WORK REQUIRED
Your answer should consist of the lines below that hold the word "MRIGIDFDNTIVCYDEVFCDVAKRWKLVDQNYQGNKHQLRDAIWASSEGDLAWQRLQGKVYGEFMPNAKLFTGCKDFLIFCHAHPEIQVYIVSHKSEYGHYDEKRINLRDAARQWLSDNGLLKLIPAENIFFETTREEKIARIHALHCTHFIDDLIEVLGSPLFPPTVQRFLFQPQVSNERYDGIKQYSNWIEIKNEFFPHHTT".

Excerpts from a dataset
>>
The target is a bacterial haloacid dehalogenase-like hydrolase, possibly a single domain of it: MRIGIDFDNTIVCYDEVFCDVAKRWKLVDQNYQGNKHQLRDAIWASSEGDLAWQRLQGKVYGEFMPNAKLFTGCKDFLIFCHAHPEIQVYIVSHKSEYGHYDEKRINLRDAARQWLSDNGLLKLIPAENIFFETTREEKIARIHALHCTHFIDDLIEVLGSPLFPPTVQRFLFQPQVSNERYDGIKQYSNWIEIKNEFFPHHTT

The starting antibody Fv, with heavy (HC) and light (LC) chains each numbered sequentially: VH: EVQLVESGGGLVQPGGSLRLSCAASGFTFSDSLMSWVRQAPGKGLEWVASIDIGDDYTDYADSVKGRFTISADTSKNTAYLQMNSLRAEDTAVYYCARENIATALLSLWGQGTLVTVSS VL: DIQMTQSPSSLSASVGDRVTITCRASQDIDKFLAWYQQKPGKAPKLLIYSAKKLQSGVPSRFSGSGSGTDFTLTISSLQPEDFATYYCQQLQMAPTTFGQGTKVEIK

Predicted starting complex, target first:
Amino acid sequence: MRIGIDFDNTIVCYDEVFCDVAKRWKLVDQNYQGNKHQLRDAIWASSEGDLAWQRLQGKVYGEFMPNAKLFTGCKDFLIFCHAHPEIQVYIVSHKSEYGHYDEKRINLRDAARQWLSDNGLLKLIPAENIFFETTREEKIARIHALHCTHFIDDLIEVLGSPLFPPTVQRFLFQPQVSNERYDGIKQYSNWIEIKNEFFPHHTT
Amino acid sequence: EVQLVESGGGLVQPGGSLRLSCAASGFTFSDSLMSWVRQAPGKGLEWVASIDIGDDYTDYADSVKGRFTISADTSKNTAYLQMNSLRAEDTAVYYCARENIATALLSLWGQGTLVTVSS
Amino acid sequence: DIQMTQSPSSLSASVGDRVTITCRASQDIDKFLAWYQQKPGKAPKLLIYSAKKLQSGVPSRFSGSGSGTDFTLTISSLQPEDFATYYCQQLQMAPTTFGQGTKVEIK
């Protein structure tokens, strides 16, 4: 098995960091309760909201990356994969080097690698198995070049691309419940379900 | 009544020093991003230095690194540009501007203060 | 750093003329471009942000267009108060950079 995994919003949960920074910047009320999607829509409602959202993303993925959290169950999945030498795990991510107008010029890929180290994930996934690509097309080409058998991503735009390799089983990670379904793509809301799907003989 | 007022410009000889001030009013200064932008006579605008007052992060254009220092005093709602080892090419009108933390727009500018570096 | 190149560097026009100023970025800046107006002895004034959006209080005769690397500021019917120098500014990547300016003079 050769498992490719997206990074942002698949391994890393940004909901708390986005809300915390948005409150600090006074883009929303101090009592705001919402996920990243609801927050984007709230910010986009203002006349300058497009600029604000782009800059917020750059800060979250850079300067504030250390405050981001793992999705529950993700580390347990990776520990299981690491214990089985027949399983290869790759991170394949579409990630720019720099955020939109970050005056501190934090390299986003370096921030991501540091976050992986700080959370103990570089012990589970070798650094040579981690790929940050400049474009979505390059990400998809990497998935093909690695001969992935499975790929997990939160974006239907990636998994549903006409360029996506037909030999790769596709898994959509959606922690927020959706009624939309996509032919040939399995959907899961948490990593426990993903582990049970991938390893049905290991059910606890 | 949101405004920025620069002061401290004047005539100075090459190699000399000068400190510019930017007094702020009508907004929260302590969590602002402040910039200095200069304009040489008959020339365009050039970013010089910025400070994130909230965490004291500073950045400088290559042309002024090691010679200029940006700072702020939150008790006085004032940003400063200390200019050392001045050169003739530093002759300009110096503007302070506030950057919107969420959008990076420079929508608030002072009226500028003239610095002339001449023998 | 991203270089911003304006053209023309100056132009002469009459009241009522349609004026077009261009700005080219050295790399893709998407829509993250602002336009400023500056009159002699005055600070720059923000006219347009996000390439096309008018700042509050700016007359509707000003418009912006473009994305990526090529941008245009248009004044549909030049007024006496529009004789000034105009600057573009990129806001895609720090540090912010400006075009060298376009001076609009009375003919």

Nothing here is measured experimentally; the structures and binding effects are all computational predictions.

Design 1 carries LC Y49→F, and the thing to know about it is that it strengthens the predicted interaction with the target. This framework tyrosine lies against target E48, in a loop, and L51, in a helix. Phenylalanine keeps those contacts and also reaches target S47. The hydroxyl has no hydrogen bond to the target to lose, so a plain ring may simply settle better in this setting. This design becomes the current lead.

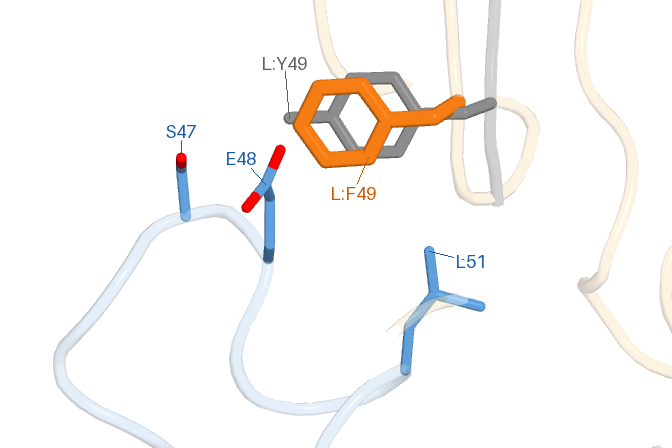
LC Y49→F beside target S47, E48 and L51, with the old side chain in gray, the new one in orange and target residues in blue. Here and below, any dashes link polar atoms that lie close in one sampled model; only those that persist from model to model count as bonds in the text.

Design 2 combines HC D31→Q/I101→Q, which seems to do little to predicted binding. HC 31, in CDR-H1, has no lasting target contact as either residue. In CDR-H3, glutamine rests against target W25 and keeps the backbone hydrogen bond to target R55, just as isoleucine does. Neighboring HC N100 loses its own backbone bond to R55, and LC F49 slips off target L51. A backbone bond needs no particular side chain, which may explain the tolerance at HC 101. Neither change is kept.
<<
ANSWER TO THE EXERCISE
The target is a bacterial haloacid dehalogenase-like hydrolase, possibly a single domain of it: MRIGIDFDNTIVCYDEVFCDVAKRWKLVDQNYQGNKHQLRDAIWASSEGDLAWQRLQGKVYGEFMPNAKLFTGCKDFLIFCHAHPEIQVYIVSHKSEYGHYDEKRINLRDAARQWLSDNGLLKLIPAENIFFETTREEKIARIHALHCTHFIDDLIEVLGSPLFPPTVQRFLFQPQVSNERYDGIKQYSNWIEIKNEFFPHHTT
Amino acid sequence: MRIGIDFDNTIVCYDEVFCDVAKRWKLVDQNYQGNKHQLRDAIWASSEGDLAWQRLQGKVYGEFMPNAKLFTGCKDFLIFCHAHPEIQVYIVSHKSEYGHYDEKRINLRDAARQWLSDNGLLKLIPAENIFFETTREEKIARIHALHCTHFIDDLIEVLGSPLFPPTVQRFLFQPQVSNERYDGIKQYSNWIEIKNEFFPHHTT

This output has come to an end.